[[ Data for this task, beginning ]]

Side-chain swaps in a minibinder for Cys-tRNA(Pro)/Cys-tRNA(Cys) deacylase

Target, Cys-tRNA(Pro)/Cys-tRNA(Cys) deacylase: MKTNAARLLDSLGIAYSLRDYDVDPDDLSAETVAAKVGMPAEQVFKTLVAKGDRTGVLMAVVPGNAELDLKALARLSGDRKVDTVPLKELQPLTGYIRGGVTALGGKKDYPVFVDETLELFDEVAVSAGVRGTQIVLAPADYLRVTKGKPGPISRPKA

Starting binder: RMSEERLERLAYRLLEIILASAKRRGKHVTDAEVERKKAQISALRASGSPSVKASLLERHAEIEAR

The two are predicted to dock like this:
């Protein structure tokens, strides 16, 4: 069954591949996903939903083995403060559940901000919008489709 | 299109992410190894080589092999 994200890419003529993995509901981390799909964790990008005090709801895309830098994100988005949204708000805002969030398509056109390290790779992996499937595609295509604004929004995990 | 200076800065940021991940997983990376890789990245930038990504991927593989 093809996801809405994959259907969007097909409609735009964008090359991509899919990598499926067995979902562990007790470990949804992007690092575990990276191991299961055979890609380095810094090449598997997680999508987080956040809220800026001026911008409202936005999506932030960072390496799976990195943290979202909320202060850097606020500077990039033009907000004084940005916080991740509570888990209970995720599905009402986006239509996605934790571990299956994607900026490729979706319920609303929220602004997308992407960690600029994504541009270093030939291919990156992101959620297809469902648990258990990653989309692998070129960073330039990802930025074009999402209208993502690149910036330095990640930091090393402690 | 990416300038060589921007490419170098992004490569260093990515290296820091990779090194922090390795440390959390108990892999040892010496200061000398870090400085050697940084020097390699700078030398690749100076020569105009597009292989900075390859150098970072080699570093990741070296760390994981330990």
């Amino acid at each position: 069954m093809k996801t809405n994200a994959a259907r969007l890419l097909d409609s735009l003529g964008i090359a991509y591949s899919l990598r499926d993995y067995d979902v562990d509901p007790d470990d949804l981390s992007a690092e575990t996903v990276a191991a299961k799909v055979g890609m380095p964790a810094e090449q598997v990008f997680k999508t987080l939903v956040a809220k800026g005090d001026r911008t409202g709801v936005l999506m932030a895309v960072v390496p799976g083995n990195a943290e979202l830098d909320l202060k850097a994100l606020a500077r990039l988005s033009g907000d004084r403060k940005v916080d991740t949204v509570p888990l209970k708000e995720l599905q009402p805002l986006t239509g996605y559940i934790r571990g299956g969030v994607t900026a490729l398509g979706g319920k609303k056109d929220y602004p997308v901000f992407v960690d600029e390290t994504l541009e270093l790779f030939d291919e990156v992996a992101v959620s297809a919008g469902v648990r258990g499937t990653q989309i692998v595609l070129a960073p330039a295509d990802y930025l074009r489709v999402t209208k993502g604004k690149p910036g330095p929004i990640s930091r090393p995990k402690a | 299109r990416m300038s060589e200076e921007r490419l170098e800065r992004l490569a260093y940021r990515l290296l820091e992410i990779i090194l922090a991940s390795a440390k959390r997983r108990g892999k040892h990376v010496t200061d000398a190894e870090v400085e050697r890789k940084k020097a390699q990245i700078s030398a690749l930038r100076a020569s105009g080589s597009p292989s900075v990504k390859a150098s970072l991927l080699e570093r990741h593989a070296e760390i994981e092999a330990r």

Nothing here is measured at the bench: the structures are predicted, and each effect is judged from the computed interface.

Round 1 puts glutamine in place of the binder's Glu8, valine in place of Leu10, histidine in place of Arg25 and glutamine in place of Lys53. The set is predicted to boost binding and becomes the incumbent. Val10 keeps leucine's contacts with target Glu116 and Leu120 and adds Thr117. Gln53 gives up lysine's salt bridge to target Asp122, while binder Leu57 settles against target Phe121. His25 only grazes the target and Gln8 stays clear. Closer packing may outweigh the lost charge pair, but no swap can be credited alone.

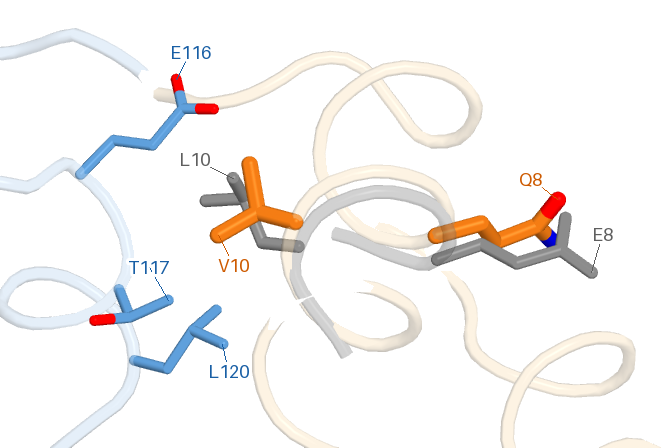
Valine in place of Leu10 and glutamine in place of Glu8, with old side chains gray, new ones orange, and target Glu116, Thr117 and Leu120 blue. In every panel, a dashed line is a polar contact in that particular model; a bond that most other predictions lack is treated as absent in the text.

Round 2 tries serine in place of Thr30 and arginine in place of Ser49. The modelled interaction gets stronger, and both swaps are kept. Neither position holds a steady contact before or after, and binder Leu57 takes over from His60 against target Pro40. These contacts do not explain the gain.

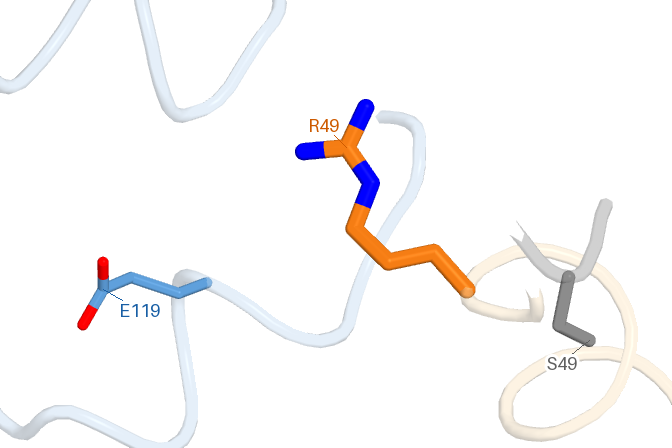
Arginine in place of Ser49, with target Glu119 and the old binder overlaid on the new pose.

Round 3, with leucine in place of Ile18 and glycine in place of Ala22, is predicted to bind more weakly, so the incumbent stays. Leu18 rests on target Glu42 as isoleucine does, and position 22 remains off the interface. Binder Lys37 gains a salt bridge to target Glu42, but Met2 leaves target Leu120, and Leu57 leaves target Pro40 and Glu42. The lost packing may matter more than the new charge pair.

[[ Data for this task, end ]]

Aim of the task:
Work out the number of lines above that include the string "from" and write only that number.

Finished task:
2